RELATIONS TO A NATIONAL UNIVERSITY.--A national museum should radiate an educational influence to the remotest portions of the country. It should set the standard for all other museums, whether in public school, academy, college, university, or the larger museums under municipal and State control. Its influence should be exercised largely through its publications and through those who come to study its collections and the methods of work of the investigators connected directly or indirectly with its scientific staff. In its library system the student should have access to the literature bearing upon the subjects with which the museum is concerned. In its exhibition halls each object should be labeled and arranged with the view of presenting, by graphic illustration and concise description, all that it is capable of teaching, either as a discrete object or as one of a series of objects telling the story of the evolution of the group to which it belongs. Such a museum is not a place where the uninformed student may obtain the elements of a university training; it is an institution where the post-graduate student can secure access to material for study and research in connection with men who are carrying forward scientific work of the highest type. Dr. D. C. Gilman would go further than this. He says:[9]

[Footnote 9: Century Magazine, vol. lv, 1897, p. 156.]

"Any person of either sex, from any place, of whatever age, without any question as to his previous academic degree, should be admissible; provided, however, that he demonstrate his fitness to the satisfaction of the leader in the subject of his predilection."

Dr. Gilman thinks that such an organization "may be developed more readily around the Smithsonian Institution, with less friction, less expense, less peril, and with the prospect of more permanent and widespread advantages to the country, than by a dozen denominational seminaries or one colossal university of the United States.

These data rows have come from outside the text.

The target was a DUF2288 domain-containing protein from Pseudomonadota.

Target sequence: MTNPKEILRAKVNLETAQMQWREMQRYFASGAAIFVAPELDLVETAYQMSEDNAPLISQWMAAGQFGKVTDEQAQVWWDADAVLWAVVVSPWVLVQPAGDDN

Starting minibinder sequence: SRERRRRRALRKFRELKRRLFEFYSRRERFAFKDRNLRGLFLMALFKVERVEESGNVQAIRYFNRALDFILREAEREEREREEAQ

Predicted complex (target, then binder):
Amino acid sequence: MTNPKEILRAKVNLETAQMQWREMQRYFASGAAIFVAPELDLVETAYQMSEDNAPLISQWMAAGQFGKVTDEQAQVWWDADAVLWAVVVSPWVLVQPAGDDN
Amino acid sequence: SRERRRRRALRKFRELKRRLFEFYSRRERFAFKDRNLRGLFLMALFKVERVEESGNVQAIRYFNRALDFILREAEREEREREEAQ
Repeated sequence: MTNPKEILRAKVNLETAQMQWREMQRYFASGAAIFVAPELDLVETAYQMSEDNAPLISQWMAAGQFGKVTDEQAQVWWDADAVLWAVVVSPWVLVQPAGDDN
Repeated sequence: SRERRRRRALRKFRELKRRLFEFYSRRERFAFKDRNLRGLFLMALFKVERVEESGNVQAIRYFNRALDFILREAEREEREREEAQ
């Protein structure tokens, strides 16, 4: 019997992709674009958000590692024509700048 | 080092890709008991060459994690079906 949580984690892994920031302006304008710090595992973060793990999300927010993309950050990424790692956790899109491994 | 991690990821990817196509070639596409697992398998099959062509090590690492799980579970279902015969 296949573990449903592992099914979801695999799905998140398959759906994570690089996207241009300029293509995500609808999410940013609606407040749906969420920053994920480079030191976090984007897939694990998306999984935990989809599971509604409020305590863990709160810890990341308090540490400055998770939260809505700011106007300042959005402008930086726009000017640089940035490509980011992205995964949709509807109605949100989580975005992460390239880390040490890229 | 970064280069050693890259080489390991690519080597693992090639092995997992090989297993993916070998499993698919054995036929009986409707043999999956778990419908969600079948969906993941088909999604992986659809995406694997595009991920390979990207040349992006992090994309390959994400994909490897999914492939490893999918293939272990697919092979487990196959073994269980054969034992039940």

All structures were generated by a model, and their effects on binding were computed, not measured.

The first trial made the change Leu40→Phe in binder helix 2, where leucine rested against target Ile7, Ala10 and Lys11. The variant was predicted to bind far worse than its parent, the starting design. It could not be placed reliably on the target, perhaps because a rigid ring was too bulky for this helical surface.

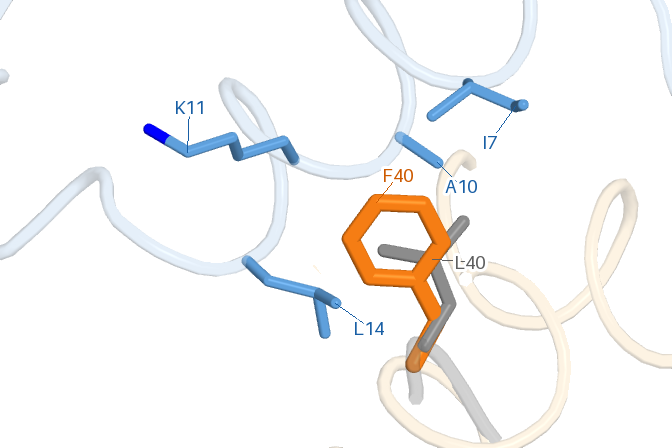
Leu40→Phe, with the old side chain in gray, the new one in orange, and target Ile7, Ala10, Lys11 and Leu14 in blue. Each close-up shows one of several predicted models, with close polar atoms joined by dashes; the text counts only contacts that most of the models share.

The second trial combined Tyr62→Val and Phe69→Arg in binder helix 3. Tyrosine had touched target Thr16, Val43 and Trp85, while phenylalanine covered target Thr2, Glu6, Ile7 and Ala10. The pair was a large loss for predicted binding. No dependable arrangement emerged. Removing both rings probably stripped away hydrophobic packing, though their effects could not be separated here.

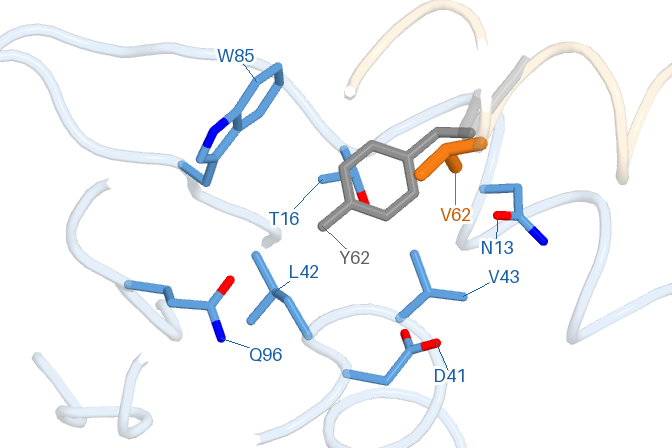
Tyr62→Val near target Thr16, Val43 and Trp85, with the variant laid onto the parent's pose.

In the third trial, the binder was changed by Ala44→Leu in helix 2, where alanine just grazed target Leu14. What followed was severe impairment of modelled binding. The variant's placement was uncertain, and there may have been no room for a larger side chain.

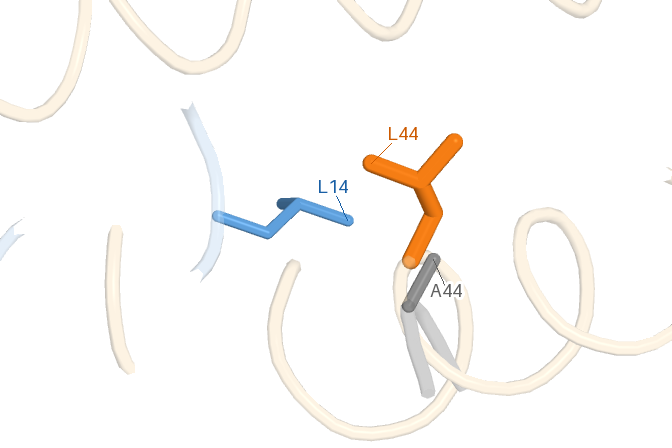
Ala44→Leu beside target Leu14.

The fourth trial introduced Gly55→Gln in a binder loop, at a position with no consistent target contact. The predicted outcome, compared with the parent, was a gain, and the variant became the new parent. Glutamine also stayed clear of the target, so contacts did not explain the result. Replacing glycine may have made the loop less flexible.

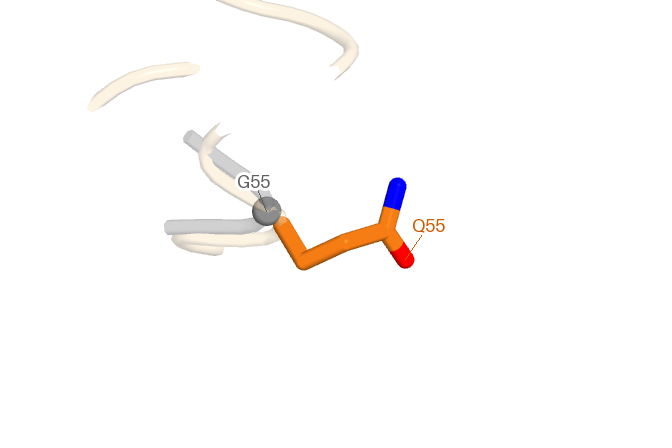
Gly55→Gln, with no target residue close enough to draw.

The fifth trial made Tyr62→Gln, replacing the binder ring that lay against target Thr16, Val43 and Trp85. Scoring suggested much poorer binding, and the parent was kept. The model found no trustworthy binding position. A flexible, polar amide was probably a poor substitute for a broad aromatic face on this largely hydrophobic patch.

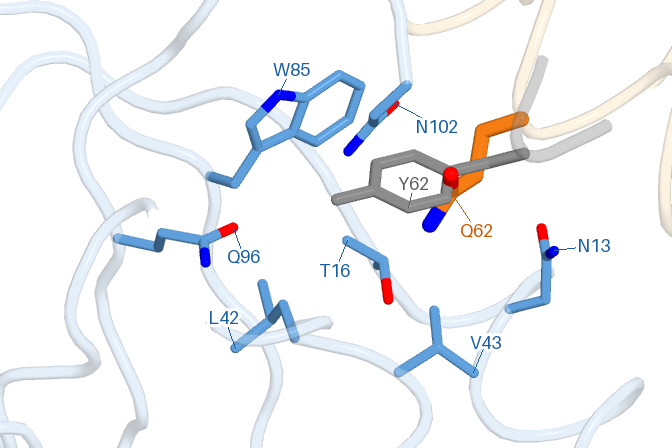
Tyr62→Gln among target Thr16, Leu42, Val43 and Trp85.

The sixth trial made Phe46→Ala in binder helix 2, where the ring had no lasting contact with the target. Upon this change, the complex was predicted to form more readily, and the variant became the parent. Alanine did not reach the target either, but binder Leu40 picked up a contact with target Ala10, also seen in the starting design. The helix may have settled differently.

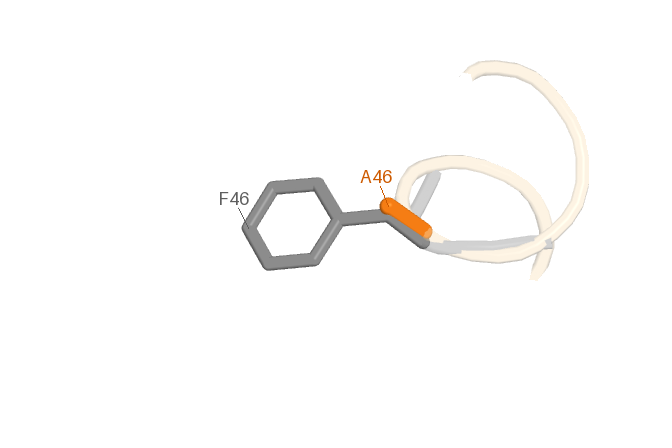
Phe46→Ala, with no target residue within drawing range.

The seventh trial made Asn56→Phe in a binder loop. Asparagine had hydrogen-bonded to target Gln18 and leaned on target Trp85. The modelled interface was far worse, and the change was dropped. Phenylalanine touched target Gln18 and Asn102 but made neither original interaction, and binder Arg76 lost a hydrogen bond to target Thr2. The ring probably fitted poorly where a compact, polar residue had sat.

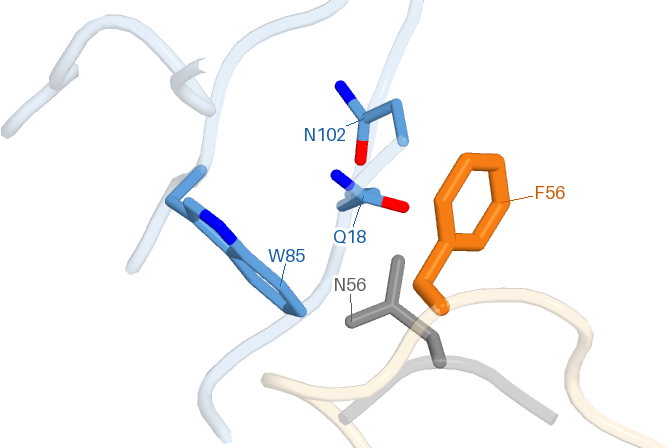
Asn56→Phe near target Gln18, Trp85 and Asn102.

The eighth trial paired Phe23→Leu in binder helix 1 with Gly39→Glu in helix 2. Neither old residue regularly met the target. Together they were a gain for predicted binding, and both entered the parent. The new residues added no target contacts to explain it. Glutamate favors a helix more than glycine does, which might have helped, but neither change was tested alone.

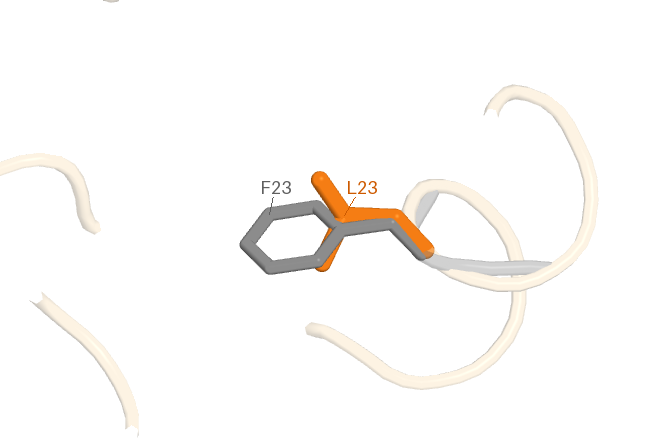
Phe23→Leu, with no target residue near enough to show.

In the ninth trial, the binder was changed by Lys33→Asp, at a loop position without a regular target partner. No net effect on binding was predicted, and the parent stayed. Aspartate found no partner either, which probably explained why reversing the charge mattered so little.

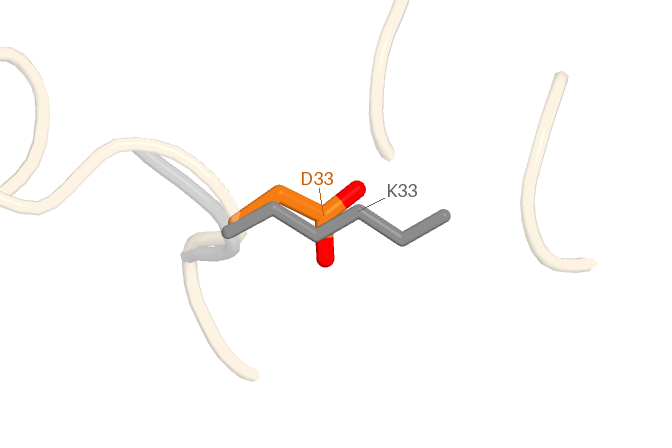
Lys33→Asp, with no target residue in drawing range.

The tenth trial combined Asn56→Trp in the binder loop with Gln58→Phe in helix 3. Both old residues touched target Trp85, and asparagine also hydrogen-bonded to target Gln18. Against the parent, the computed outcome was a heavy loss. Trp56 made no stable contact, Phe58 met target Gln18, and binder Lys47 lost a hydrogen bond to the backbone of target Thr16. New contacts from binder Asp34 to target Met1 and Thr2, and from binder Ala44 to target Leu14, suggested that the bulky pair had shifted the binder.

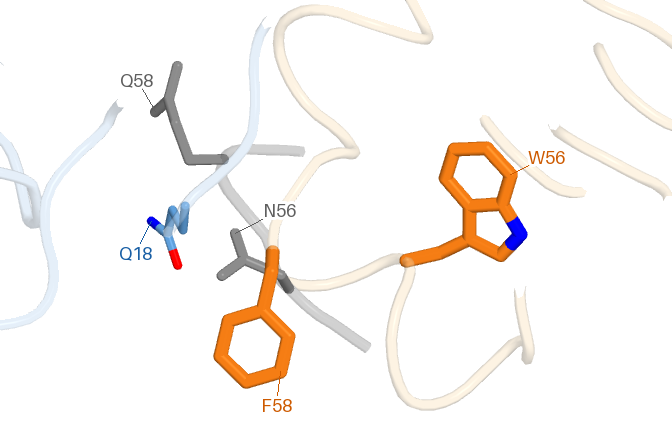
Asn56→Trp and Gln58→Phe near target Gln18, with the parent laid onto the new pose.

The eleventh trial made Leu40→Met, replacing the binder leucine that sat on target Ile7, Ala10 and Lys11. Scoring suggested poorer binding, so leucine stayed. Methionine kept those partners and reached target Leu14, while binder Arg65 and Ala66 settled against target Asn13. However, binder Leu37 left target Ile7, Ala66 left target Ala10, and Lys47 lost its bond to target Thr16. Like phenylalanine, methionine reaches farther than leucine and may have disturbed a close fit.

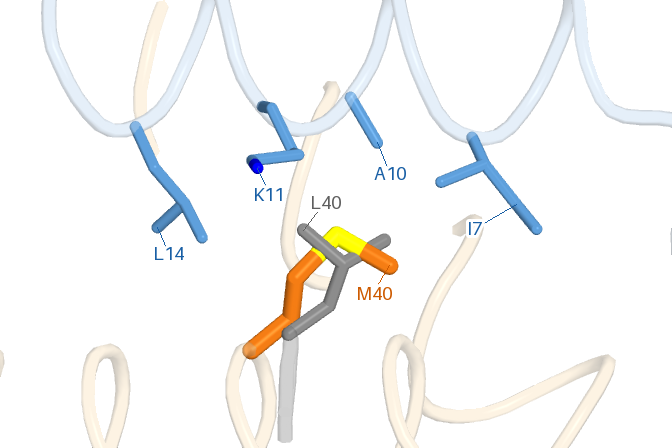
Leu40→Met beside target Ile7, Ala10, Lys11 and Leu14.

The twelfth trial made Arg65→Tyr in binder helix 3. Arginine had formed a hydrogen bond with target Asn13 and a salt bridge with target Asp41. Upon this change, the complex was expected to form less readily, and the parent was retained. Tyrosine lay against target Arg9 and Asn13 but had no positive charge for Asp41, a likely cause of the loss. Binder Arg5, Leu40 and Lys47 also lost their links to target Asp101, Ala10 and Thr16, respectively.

"To the special opportunities that the Smithsonian and its affiliations could offer, every university, at a distance or near by, might be glad to send its most promising students for a residence of weeks, months, or years, never losing control of them. Many other persons, disconnected with universities, but proficient to a considerable degree in one study or another, would also resort with pleasure and gratitude, and with prospect of great advantages, to the rare opportunities which Washington affords for study and investigation in history, political science, literature, ethnology, anthropology, medicine, agriculture, meteorology, geology, geodesy, and astronomy."